Reuters was unable to determine how much Pemex previously planned to cut imports for next year. Pemex did not respond to a request for comment.
However, Mexico is now again looking for deals that would guarantee fuel supplies for the rest of this year and next year, and has made inquiries in the US and across Asia, the traders said.
Pemex traders are looking for similar volumes to those they previously imported, said a trader at a major commodities house. This was confirmed by another American trader who worked for a major refinery in Latin America.
They have also made inquiries with Chinese refiners in the past two weeks, but no deals have been struck yet, two Asian traders said.
New deals for deliveries in 2025 would contradict what Pemex CEO Octavio Romero said earlier this month: that Mexico would drastically cut fuel imports in the coming months.

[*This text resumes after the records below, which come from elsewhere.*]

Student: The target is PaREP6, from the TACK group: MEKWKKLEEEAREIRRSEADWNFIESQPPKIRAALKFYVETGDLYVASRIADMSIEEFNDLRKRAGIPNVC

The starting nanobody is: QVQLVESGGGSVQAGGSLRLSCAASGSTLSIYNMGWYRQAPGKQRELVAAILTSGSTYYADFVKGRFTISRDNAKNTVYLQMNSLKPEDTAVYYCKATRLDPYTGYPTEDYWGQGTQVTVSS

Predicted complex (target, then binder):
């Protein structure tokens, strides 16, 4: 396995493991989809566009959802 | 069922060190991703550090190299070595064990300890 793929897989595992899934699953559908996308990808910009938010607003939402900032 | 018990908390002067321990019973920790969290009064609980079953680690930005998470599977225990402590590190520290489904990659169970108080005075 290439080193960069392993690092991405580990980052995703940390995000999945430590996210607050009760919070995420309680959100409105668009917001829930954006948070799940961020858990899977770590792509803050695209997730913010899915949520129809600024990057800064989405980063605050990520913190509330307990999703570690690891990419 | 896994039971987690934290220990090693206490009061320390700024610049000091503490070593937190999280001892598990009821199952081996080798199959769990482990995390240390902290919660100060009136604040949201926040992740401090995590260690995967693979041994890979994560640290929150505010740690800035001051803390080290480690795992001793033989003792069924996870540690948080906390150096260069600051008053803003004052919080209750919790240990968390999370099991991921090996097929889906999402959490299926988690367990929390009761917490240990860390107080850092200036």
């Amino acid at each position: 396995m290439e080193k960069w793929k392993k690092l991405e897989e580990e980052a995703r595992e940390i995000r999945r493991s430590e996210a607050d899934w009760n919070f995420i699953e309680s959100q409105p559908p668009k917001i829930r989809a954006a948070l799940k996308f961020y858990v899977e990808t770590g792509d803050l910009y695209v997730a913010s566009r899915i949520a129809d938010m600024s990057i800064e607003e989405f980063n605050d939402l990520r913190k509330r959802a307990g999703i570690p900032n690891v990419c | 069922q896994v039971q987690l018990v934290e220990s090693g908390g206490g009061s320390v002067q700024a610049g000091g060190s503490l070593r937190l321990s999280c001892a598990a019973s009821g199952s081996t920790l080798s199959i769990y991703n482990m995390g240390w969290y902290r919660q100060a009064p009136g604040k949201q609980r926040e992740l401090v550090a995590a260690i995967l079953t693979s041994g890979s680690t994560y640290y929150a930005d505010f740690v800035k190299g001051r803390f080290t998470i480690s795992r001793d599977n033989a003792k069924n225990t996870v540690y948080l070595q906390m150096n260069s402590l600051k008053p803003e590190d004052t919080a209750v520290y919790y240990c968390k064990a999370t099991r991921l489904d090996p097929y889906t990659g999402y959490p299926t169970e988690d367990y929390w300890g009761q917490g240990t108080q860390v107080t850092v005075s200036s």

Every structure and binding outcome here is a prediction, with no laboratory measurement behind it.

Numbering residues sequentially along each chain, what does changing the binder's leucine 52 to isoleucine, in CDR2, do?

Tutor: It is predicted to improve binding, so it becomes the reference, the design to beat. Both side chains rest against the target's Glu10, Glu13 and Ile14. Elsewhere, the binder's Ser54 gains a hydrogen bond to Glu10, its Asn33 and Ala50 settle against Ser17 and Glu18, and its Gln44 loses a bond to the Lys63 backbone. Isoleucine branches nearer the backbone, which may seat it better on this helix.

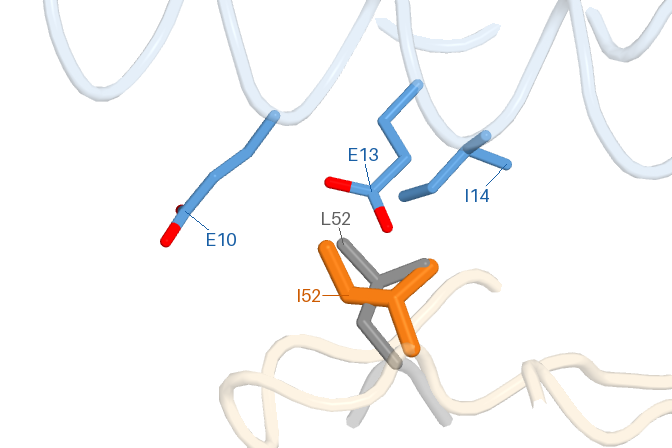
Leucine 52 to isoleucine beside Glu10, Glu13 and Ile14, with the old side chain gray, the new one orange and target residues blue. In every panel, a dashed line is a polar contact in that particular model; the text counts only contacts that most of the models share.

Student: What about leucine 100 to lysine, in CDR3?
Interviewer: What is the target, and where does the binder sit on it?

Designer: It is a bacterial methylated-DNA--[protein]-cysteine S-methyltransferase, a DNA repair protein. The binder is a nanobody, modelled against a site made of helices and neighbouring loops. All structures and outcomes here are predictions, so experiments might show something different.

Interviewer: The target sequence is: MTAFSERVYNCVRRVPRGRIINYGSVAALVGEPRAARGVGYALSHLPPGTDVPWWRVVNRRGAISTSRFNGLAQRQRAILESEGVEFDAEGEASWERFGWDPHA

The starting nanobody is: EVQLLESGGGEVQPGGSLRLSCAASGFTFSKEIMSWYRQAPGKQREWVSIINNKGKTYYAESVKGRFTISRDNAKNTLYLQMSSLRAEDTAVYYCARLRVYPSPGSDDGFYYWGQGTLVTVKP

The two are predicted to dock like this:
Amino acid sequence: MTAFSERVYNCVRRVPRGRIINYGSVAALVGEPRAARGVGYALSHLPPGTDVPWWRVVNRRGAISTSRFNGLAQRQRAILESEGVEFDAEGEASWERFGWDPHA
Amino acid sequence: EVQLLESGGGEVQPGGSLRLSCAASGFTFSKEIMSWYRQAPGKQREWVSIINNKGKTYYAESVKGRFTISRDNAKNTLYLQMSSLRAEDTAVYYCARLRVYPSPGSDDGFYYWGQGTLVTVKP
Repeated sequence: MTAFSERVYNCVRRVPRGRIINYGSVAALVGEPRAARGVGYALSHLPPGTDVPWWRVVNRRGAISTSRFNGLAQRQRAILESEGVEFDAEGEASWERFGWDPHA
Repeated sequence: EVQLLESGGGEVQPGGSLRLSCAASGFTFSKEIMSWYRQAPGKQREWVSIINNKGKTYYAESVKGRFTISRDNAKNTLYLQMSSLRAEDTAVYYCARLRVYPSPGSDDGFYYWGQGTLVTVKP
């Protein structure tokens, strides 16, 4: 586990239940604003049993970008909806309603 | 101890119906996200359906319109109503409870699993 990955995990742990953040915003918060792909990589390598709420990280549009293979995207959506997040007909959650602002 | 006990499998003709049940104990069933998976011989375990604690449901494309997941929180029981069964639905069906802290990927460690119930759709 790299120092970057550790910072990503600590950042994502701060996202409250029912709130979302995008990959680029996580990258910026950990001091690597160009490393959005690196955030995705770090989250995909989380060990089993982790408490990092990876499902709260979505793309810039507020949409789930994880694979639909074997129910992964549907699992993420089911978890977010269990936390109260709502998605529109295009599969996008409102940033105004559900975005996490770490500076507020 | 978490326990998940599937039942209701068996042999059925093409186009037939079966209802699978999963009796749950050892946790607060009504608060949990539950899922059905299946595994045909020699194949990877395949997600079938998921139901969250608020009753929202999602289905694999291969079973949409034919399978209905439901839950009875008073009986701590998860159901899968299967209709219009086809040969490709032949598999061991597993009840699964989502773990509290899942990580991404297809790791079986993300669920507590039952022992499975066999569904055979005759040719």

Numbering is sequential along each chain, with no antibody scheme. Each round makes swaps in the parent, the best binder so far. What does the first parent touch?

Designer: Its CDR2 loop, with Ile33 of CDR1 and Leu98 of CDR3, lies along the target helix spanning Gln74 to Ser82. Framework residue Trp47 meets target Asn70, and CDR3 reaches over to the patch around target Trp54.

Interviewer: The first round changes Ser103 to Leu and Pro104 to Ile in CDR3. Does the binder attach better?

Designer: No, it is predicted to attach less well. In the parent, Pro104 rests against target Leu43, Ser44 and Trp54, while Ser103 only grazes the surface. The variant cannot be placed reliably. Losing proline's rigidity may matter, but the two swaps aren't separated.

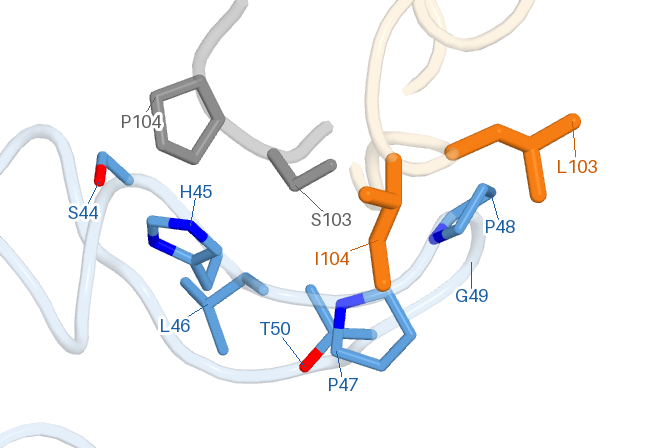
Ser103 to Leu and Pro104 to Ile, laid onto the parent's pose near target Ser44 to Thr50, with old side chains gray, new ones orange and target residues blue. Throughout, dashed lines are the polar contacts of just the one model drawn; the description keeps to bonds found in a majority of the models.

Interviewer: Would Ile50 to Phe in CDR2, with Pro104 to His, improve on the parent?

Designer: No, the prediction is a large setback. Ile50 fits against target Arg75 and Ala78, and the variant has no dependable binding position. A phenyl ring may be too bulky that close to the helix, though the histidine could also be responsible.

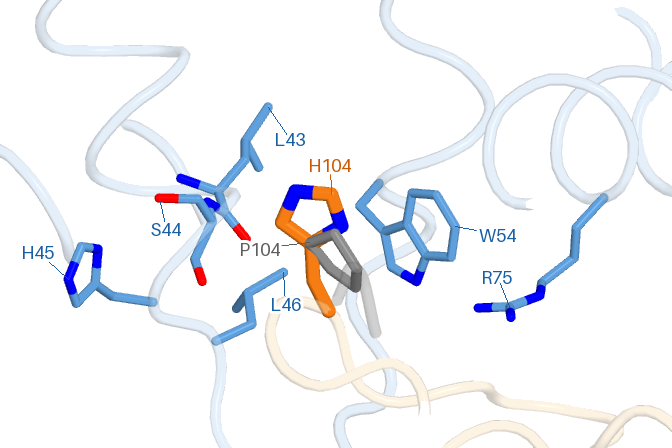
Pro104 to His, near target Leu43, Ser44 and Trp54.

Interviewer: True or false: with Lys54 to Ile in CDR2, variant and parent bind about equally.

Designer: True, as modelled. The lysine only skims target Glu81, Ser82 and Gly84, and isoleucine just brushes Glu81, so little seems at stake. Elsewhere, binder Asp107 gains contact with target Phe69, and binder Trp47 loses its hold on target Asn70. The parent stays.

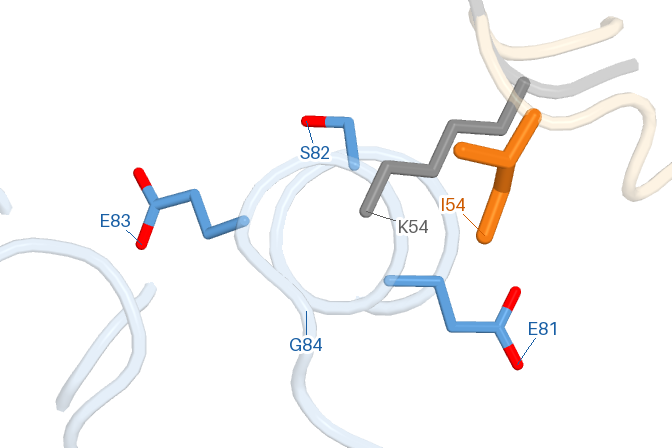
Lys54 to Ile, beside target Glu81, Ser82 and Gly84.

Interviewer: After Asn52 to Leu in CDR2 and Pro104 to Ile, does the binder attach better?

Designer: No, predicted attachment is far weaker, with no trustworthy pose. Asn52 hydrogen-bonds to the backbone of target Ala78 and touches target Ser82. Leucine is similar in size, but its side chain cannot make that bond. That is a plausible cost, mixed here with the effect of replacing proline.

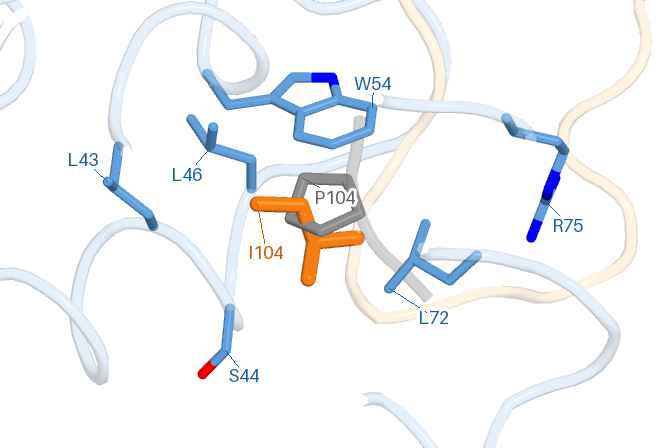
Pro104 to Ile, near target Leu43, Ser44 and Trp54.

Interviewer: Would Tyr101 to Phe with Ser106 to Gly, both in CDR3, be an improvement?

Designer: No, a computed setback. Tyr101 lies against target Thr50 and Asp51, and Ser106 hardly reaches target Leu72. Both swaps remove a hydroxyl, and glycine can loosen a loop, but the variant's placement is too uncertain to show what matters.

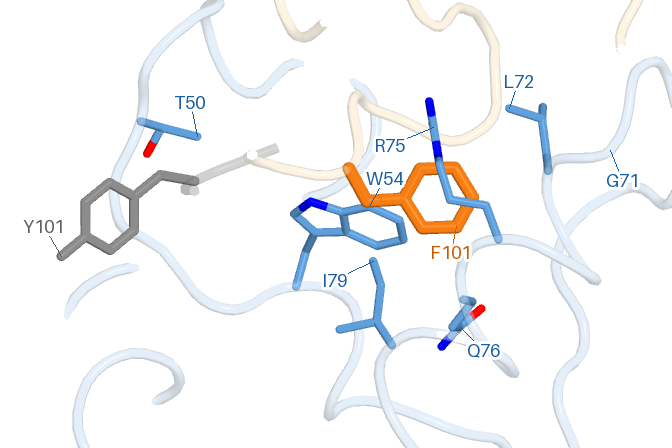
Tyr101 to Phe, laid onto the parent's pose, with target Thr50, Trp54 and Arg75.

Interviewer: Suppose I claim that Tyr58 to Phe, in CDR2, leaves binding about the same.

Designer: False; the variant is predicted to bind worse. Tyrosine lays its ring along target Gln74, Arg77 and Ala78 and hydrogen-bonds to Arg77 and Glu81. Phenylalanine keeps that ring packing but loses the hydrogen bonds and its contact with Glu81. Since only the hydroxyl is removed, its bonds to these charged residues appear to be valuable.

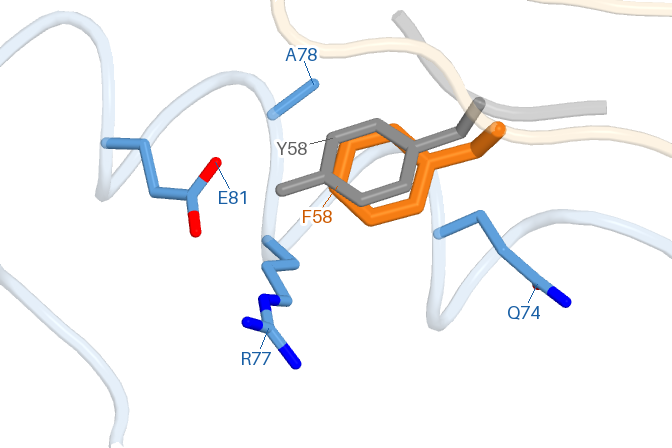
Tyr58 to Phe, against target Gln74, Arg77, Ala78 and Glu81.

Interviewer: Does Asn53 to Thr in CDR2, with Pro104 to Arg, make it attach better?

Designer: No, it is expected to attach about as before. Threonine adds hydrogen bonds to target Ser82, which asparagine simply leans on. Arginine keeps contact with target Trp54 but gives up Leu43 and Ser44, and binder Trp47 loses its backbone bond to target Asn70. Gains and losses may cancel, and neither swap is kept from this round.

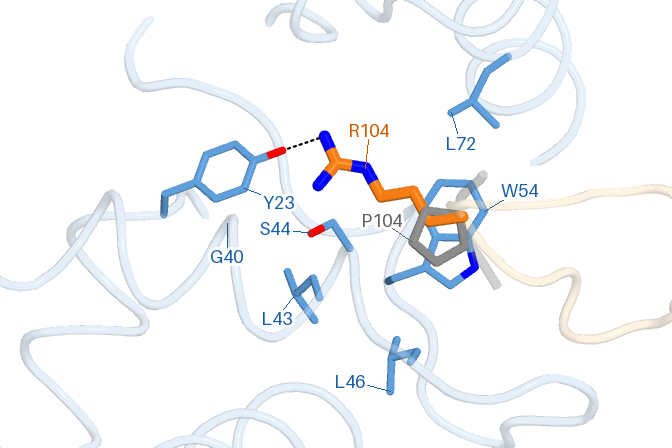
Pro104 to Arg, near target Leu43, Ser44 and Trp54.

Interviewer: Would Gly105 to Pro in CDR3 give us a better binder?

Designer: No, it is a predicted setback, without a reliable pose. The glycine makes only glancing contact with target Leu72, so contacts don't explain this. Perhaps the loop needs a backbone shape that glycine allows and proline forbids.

The Olmeca refinery would start in the coming days, he said at the time. New coking plants at the Tula and Salina Cruz refineries will also boost production above national demand and Pemex would have a surplus, he added.
In the first five months of the year, Pemex produced 306,547 barrels per day of gasoline and 181,565 barrels of diesel per day at its six domestic refineries, official data showed. It imported 358,545 barrels per day of gasoline and 128,215 barrels of diesel per day.
SPOT PURCHASES DURING DELAY
Without the new refinery operating at full capacity, low imports could cause a fuel shortage next year that would embarrass the government and new President Claudia Sheinbaum, three Mexican traders said.
Pemex and the government have postponed at least a dozen times the start-up date of the refinery, whose costs have more than doubled in recent years to about $17 billion.
Mexico typically imports most of its fuels from the U.S. because shipping from Asia takes longer and is more expensive, although price fluctuations in Asia can make arbitrage economics.
Pemex bought at least three spot gasoline cargoes of about 300,000 barrels each from Asia last week – likely from China and Singapore – as the arbitrage economics were lucrative, the traders added.
However, it would be more challenging to ship cargoes from Northeast or Southeast Asia to Mexico on a contractual term basis, as this means the arbitrage must be profitable for the entire period.